A Hard Day also struggles in communicating the panic of the detective's cover-up maneuvers and the degree that it goes unnoticed around his fellow cops, touching on the complicated balance between what to show the audience and how to maintain a believable atmosphere. From the moment he plows into his John Doe, Lee Sun-kyun telegraphs a twitchy, alarmed performance that should naturally draw a lot of suspicion in a precinct full of corrupt cops -- especially in the midst of Internal Affairs scrutiny -- yet it largely gets disregarded or outright overlooked. The exchange, of course, comes in the fact that we're allowed to observe the unfiltered anxiety of a guy dealing with stress beyond his threshold, yielding a lot of gratifying surges of sweaty, wide-eyed suspense amid ringing phones and rifling through evidence at the office. His persona practically broadcasts that he's hiding something, though, and only so much of that can be brushed aside due to the loss of his mother, another example of the writer-director leaning on an unconvincing excuse to keep the thrills coming.
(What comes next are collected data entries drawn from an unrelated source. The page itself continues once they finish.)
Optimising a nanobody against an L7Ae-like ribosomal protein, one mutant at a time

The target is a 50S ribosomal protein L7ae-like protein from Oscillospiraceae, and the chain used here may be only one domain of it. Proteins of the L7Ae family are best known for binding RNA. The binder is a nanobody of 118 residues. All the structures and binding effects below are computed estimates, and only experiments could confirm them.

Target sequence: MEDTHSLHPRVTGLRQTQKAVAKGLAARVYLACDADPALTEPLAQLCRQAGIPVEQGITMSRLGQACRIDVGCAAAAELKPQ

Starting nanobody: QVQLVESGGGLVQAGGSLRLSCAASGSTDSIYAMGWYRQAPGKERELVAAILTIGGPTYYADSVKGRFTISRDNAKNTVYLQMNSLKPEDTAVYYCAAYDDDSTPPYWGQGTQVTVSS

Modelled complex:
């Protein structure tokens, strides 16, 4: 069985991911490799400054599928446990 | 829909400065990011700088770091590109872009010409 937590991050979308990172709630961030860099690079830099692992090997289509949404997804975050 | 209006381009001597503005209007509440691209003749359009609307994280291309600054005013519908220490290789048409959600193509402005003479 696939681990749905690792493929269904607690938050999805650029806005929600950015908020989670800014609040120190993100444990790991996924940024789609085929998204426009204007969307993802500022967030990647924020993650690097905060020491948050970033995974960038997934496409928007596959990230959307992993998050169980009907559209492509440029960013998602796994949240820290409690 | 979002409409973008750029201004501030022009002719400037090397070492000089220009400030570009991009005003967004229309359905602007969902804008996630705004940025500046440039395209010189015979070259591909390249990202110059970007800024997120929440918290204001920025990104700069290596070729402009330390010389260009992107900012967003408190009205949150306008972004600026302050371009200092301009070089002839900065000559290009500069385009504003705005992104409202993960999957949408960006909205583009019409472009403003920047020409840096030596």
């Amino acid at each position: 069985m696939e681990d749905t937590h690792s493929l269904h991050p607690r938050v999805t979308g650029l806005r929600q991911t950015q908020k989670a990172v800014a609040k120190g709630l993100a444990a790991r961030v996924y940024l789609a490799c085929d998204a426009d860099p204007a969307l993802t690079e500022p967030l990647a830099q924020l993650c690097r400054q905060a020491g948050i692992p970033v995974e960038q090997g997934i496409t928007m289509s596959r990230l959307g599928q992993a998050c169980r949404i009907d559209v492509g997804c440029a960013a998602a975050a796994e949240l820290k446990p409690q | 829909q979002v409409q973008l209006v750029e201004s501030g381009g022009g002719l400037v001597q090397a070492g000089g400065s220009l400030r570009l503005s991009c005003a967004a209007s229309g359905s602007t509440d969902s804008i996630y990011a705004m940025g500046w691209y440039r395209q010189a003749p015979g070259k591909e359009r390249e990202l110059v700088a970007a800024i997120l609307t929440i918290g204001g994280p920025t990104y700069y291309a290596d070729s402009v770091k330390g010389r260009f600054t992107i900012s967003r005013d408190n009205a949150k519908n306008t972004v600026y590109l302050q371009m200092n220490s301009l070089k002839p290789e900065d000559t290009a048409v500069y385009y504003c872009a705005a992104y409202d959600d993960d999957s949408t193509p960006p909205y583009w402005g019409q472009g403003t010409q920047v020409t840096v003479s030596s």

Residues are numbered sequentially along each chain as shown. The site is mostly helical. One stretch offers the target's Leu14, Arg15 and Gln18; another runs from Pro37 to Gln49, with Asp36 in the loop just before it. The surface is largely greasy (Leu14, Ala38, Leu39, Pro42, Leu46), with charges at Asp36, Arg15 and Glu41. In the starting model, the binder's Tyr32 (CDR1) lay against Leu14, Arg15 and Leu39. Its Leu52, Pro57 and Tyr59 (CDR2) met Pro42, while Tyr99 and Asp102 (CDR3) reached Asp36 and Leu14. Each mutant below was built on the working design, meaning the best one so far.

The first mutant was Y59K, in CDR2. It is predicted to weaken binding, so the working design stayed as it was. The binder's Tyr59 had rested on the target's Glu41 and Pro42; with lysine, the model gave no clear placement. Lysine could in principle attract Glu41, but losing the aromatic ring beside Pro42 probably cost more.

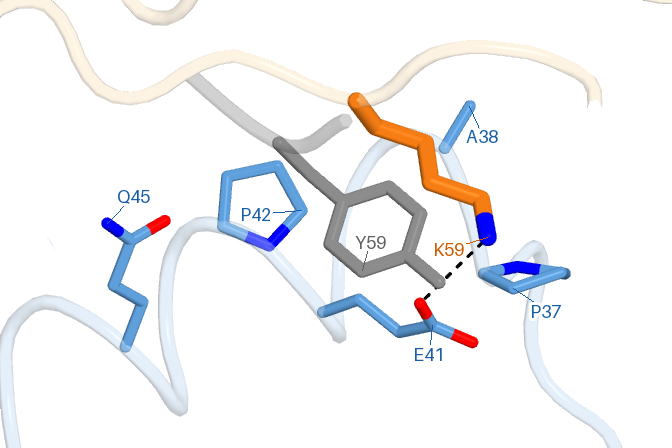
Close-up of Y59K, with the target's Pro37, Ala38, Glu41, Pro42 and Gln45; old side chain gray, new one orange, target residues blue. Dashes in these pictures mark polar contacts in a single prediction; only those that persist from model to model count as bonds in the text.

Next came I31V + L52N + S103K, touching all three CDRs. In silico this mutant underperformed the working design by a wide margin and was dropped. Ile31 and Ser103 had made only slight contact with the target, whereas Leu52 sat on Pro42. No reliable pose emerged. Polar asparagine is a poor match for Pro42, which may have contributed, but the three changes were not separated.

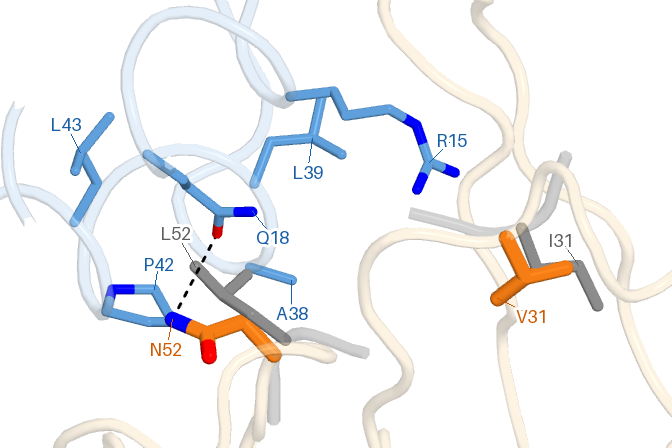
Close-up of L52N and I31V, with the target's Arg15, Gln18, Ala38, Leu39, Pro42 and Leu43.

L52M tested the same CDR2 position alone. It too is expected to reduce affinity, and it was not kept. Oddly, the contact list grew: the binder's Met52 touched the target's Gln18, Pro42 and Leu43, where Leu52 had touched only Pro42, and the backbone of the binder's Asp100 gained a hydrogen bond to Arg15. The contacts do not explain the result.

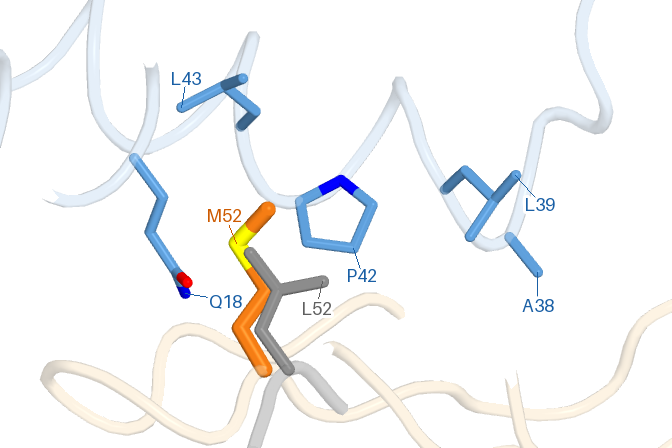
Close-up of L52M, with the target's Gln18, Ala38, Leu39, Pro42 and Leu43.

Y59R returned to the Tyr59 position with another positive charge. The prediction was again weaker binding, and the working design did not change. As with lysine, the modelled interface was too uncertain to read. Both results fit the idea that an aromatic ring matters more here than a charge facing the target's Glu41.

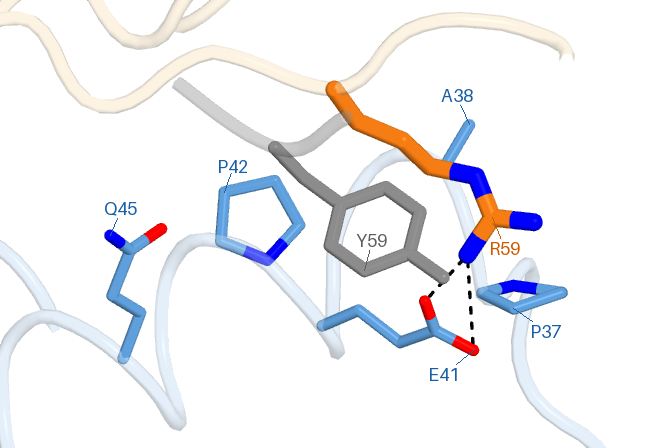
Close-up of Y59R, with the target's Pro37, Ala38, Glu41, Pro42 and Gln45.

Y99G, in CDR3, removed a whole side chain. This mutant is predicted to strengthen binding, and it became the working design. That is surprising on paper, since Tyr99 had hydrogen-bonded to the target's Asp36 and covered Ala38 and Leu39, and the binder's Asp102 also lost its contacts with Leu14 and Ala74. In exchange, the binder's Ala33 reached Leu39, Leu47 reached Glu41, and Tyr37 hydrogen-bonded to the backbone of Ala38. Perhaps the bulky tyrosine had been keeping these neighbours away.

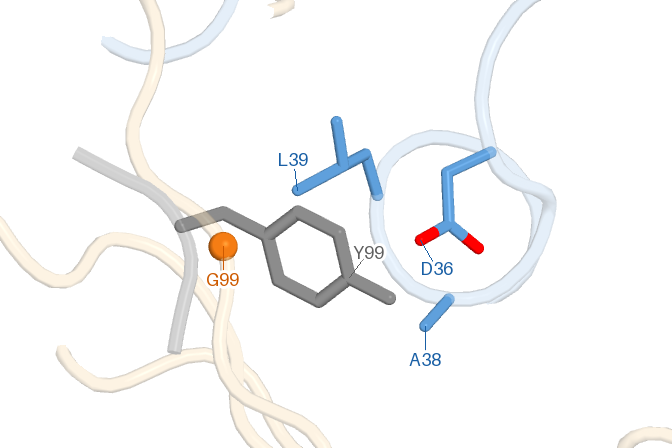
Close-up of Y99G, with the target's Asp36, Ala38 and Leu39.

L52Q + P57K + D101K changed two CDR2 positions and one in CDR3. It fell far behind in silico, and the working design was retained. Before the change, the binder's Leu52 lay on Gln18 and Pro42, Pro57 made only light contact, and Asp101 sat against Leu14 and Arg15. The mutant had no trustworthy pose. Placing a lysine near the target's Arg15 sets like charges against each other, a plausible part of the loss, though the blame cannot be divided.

And come they do, especially once the identity of the blackmailer steps into the light. Yet, like many other mysteries, A Hard Day gets too wrapped up in the inventiveness of zany circumstances to nail its landing as a credible whodunit, relying on peculiar happenstance to fuel the motivations of Detective Gun-Soo's foe. Following a reveal that's both anticlimactic and erroneous, the tension continues to escalate with a loosening grasp on practicality, weakening the detective's grasp on the situation and beefing up his antagonist's physical and strategic capabilities to significant degrees. Chaos takes over in a rambunctious conclusion that checks off necessary boxes -- a brutal fistfight, a monumental explosion, power fluctuations between the two up until the bitter end -- which, by way of Lee Sun-kyun's direction, never loses energy nor its ability to surprise as it stays true to the film's title. Alas, it's hard to shake off that our detective's day really wouldn't have been so hard with a little more cleverness and less naivete.